For Seattle the Light Has Turned Yellow
The yellow light on the traffic signal means “caution.” That yellow caution sign appears to be shining brightly, even blinking ominously, for Seattle.
And, just to be clear, this has nothing to do with Russell Wilson.
It is all about whether Seattle, as a city, works. It is about whether Seattle can accurately diagnose its challenges and address them successfully. And it is about leadership and what appears to be a lack of it just when Seattle needs it most.
Two recent articles in the Seattle Times have pointed at the blinking yellow light. Danny Westneat writes that Seattle’s longtime growth has now reversed track. Seattle is shrinking. Of course, fewer people and less rapid growth is not necessarily bad. It might be good. The question is, why are people leaving?
“Seattle may not be dying,” writes Westneat. “But it could be doing something we haven’t seen in decades around here: shrinking.
“Whether it was the pandemic, the protests and riots, the urban decay, the high costs, the work-from-home trend or pick your reason, people appear to have ditched the Emerald City last year in unusually large numbers, new data shows.”
Westneat notes that many haven’t gone far.
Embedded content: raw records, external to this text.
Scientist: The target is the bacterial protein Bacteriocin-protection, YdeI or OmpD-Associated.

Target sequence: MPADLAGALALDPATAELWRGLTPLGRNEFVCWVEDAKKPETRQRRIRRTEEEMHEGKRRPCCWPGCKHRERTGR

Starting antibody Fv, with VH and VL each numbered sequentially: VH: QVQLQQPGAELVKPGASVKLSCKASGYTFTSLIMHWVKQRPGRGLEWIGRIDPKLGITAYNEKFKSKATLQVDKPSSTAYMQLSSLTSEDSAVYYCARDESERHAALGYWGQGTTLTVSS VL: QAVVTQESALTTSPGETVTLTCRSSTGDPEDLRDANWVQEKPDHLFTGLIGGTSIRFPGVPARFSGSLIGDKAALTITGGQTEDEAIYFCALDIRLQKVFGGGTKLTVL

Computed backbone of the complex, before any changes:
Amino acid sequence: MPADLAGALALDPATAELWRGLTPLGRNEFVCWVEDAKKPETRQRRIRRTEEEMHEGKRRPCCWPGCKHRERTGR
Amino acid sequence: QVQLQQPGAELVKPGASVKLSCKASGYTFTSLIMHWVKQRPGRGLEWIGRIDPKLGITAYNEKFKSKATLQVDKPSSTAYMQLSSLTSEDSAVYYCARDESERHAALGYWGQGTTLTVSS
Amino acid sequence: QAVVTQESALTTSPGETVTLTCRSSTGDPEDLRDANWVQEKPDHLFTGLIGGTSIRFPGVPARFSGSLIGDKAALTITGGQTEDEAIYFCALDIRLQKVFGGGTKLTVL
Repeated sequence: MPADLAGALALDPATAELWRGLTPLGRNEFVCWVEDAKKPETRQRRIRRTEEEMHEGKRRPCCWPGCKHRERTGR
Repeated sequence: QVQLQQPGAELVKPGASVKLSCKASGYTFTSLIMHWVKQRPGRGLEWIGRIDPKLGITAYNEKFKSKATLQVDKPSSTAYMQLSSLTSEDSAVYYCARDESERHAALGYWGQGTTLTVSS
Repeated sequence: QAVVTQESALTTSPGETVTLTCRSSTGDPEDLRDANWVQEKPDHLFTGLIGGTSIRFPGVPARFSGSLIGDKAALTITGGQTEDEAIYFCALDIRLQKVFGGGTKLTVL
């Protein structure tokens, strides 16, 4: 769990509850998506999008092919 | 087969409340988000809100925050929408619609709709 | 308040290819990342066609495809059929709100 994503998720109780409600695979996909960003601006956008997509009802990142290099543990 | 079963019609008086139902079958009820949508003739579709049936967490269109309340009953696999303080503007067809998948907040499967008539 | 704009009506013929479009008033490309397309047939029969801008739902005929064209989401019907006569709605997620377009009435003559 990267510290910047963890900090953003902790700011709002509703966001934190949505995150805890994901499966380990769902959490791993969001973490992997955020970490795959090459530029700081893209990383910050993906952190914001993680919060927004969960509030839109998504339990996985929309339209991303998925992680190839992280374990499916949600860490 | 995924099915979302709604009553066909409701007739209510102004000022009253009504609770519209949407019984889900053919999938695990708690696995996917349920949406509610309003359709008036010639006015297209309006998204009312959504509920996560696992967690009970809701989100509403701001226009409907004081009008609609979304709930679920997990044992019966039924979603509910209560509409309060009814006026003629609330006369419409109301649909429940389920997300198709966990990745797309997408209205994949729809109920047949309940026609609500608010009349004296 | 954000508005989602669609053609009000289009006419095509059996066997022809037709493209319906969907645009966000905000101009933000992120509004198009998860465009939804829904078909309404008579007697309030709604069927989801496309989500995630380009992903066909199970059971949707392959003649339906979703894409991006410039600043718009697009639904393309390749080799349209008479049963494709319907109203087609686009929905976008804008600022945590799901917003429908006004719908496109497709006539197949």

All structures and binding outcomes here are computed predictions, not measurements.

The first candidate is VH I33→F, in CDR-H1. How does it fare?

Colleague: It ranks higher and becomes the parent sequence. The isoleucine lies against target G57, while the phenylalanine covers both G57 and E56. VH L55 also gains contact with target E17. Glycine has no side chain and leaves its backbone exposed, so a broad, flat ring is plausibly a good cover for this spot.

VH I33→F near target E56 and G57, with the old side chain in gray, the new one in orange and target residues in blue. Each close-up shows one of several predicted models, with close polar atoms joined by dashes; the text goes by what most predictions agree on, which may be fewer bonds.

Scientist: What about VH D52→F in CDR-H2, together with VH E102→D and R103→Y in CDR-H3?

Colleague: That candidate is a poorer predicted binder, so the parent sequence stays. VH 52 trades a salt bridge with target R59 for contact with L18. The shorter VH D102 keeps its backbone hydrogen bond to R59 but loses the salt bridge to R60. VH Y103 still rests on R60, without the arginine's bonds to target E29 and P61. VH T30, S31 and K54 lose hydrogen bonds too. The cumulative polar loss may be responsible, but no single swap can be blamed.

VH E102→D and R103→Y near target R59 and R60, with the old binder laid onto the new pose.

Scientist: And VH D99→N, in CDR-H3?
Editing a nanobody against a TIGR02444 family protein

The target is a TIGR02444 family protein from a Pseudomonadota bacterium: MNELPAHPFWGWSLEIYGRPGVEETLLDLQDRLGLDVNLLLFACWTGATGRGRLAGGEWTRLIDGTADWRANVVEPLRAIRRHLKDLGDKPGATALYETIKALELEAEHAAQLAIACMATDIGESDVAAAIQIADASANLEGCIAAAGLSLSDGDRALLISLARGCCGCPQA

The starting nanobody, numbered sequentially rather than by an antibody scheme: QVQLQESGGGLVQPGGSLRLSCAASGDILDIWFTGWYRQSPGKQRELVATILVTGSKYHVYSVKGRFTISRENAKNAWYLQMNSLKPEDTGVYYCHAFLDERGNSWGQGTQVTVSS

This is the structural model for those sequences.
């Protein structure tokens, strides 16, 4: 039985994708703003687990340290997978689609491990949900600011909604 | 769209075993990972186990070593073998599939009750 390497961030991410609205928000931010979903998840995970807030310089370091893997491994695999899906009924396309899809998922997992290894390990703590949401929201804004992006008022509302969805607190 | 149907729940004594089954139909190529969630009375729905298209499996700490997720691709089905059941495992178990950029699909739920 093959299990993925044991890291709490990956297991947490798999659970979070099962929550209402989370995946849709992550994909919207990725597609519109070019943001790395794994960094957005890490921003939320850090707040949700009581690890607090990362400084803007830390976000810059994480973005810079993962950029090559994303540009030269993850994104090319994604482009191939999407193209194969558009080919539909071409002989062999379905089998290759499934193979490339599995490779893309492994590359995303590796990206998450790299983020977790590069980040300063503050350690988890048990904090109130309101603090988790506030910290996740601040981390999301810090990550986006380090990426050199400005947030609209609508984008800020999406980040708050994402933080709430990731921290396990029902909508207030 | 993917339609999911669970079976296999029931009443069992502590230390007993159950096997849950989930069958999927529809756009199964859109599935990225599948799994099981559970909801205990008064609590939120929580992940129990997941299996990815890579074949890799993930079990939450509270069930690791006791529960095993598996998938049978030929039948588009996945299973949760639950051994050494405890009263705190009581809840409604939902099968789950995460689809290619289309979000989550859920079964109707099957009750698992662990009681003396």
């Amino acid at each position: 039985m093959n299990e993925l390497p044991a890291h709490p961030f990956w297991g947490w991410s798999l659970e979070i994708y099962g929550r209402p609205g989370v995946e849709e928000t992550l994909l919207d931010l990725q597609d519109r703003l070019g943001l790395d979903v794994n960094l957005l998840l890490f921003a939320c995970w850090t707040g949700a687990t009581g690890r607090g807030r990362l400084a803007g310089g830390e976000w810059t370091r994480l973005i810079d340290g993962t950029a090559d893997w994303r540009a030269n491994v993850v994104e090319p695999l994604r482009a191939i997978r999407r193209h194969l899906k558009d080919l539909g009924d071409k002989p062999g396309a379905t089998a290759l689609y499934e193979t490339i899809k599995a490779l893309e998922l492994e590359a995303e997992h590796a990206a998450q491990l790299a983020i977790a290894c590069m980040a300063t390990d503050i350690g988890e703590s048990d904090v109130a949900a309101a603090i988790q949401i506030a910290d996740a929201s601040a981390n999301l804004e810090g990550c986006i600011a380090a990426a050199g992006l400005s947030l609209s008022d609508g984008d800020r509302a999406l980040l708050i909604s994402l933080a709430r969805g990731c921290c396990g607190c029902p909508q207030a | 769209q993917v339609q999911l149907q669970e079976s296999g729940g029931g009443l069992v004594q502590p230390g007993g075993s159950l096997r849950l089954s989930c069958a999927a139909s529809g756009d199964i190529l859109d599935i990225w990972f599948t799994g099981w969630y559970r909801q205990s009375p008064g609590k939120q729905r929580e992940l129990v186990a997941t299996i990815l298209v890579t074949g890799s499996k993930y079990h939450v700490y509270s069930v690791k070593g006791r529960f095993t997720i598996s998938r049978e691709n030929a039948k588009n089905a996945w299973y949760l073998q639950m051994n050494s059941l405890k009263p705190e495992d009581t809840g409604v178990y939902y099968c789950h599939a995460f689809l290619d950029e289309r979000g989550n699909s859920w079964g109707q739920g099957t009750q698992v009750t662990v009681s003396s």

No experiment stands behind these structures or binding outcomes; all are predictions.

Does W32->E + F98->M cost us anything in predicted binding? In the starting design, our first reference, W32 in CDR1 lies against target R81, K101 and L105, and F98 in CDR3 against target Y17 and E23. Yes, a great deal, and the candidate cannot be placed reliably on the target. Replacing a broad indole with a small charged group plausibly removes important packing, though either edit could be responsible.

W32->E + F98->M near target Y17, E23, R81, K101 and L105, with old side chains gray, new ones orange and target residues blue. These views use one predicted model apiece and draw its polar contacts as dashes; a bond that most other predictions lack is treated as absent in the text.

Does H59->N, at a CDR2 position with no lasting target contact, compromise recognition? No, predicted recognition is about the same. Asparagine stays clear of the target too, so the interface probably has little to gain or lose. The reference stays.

Bellevue, Kirkland, Shoreline, Edmonds, Renton, Kent and Redmond are the destinations of choice.
Gene Balk, the Times data guy, also took a look at the way Seattle has changed over the past decade. One of the biggest shifts? Seattle has become a majority renter city. That would suggest that people’s period of overall residence in Seattle is shorter and their investment in the city lower.
“In 2019, for the first time in about 100 years, Seattle became a renter-majority city — that is, there were more people living in rentals than in owner-occupied homes. Over the 2010s, there was a tremendous boom in apartment construction, mainly in central Seattle and other neighborhoods zoned for greater density.”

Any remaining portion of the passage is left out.